September: As I had decided to accept an offer to do a musical in Saskatoon in November/December, I was not able to return to Sarah M school to teach, as they didn't want me making a brief appearance and then having to leave again. So it was back to the world of freelancing, with all of its excitement and uncertainty. One of the gigs that got me through (and was really fun to do) was Secret City: Robson Square, for which I interviewed a dancer and turned the true story of how he met his now-wife into a song.

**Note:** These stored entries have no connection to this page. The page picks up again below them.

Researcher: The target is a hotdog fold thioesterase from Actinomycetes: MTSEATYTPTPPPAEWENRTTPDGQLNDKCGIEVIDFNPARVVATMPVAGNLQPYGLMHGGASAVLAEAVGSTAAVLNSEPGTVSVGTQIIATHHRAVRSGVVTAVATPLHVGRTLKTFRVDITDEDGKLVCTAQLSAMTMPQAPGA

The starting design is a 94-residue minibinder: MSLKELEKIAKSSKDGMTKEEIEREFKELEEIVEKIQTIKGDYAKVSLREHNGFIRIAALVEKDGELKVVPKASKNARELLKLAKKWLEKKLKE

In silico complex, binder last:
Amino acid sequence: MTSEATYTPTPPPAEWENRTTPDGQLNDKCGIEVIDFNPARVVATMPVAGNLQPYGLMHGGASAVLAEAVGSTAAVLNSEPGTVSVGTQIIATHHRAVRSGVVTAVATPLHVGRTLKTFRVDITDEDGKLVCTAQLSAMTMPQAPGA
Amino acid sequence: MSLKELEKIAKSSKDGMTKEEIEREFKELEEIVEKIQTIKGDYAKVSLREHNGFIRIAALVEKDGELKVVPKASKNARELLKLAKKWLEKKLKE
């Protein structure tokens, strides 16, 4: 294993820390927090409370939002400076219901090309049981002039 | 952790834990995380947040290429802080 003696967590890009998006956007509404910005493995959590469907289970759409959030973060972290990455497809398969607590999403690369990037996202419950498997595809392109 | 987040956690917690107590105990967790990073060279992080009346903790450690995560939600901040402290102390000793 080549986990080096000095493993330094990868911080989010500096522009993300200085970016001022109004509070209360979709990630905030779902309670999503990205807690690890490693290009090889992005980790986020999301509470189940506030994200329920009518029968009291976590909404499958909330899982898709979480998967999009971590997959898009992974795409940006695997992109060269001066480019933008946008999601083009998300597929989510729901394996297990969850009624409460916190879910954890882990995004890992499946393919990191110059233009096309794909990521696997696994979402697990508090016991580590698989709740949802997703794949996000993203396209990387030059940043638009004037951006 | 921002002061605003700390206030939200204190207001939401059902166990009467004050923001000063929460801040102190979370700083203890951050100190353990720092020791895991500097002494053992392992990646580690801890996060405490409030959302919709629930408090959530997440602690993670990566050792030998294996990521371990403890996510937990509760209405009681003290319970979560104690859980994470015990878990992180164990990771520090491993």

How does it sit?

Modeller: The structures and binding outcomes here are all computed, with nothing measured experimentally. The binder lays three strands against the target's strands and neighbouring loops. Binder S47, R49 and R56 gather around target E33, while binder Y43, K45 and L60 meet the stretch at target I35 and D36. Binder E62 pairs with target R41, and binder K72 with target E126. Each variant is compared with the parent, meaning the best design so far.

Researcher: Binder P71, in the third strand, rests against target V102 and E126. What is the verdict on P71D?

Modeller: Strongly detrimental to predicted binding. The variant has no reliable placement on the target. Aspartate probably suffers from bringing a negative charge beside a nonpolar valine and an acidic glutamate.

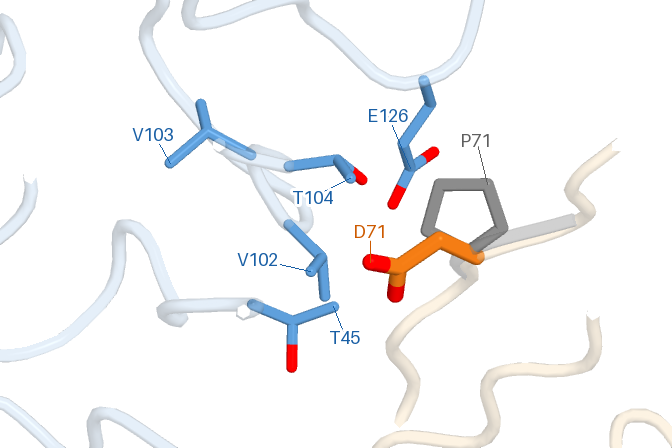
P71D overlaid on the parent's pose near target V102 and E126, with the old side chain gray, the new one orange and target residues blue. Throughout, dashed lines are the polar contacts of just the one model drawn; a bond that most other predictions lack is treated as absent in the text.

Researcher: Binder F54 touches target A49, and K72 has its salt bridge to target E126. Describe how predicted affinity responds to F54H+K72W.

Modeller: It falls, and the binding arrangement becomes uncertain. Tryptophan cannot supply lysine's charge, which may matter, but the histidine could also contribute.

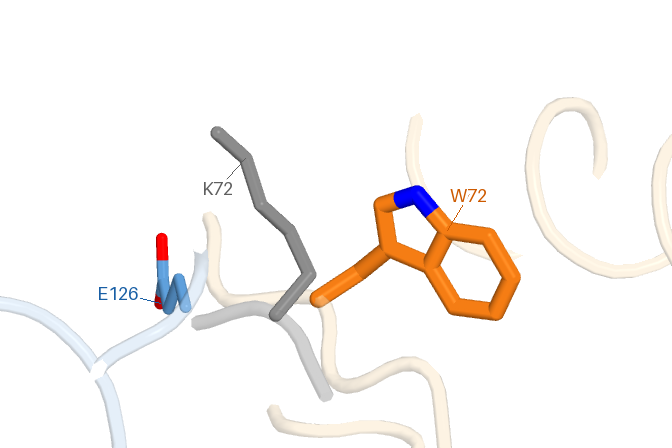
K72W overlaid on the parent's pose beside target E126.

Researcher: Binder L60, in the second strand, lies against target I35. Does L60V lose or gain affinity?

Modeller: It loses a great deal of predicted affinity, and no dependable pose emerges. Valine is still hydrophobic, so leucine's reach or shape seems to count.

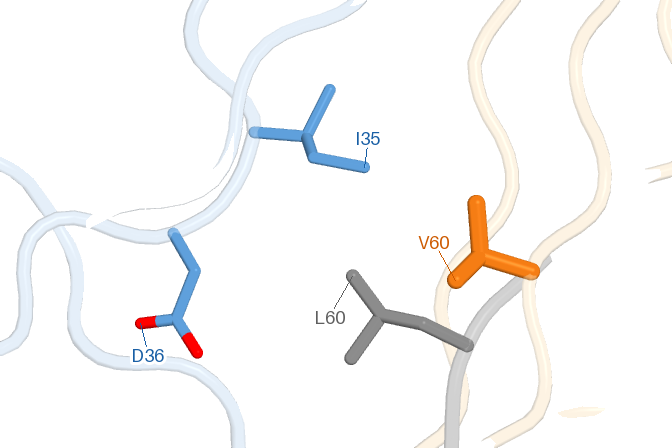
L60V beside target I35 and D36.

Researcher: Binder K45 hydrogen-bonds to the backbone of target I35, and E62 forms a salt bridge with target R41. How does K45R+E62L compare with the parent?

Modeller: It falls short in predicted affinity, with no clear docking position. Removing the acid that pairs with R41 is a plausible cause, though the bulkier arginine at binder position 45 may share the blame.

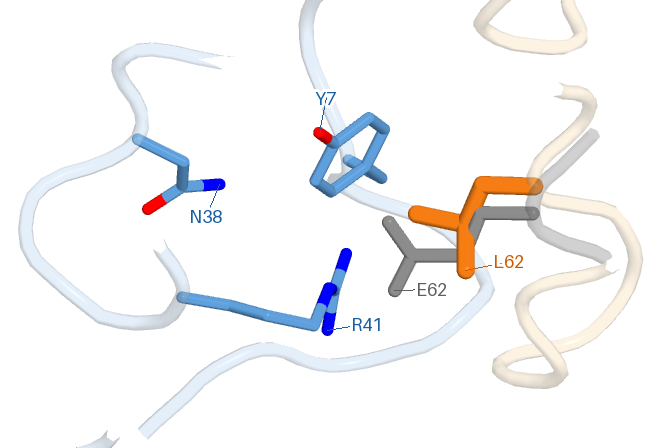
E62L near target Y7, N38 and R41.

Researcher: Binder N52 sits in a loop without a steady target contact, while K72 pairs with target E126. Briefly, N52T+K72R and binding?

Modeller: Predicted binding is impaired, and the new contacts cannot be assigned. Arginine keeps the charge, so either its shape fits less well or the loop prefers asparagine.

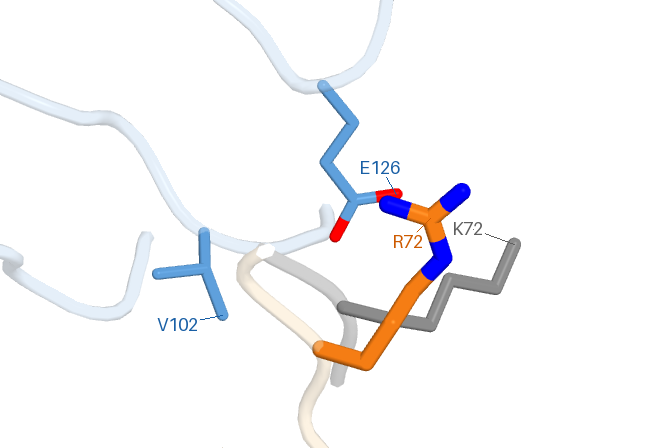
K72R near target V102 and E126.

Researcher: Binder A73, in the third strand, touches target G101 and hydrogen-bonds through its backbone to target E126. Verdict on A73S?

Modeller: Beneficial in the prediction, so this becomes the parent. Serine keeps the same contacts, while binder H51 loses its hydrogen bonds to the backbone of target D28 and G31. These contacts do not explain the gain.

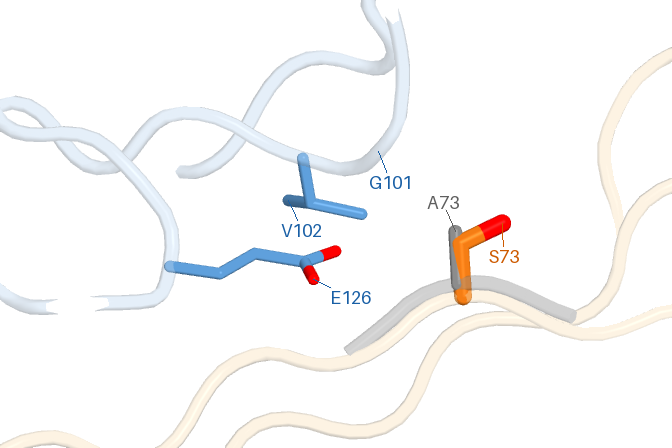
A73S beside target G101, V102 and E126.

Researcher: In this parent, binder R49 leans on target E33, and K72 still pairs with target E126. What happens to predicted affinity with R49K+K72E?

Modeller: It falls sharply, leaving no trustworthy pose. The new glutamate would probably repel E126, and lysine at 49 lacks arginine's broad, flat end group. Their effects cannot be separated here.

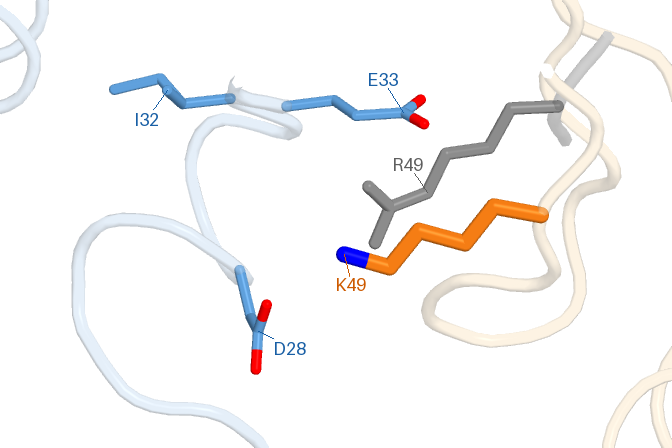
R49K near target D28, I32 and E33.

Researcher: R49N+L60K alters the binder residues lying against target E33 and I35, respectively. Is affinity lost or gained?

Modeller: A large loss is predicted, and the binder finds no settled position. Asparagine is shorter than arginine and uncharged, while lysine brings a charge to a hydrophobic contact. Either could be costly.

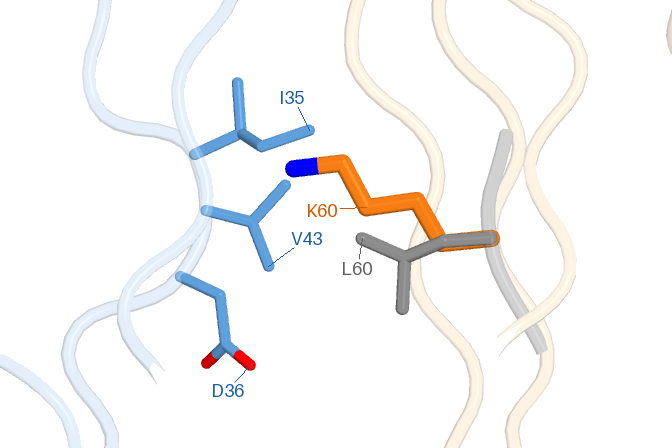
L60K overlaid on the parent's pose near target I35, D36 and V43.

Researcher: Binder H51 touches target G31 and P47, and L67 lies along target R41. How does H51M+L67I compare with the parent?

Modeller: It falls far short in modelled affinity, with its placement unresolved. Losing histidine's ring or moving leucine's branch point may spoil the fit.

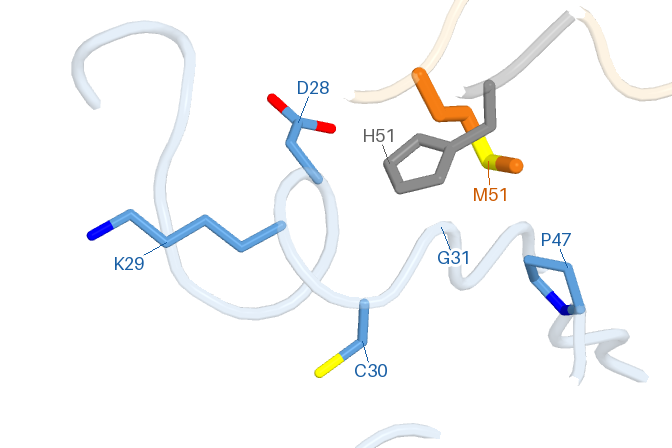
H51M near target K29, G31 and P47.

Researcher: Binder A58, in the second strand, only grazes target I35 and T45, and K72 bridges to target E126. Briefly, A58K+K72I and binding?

October: As I wasn't teaching, I went back to my favourite seasonal job: the Pumpkin Patch.
Typical Pumpkin Patch scene.
Sunny, dry weather made for fun shifts there, but the downside was that in my second month of freelancing, I was BROKE. It was sobering to have a bank account that was sometimes in single digits again, but luckily, money started to come in by the end of the month. I also got to be a part of a workshop of a new musical that told the true story of a labour dispute here in Vancouver. It was exciting to be part of something that was still early in its development phase. A quick drink with my love on Halloween Night, and it was off I went to the prairies in...

November: I flew to Saskatoon November 1st, and began rehearsals the next day for Persephone Theatre's production of Fiddler on the Roof. Our brains full from cramming sheet music into our memories, our bodies sore from holding instruments and from choreography, we struggled- as every production does- with getting it all done in time for opening. And we did. Jay was even able to fly out to cheer me on at opening night (and eat some Saskatoon Berry pie!).

What Saskatoon looked like for much of my stay.
December: Fiddler extended four times, taking our run almost to the end of the month. Having been scared that the cold would keep me inside and inactive, I was relieved to find it invigorating. It didn't hurt that it was relatively "warm" there too- never got colder than minus 21. I walked miles, I hung out with other cast mates, I read a lot of books and ate at many fine cafes. Christmas Eve and Christmas Day were surprisingly magical, even though I was far away from loved ones. My mother joined me on Boxing Day, saw my show, and hung out with me for a final couple of days before we flew home together on December 30th.
No fun whatsoever.




This show made my heart grow at least 3 sizes. 
2018 felt like a year in which I got to spread my wings, with all the dangers and thrills that accompany flight. See you in 2019!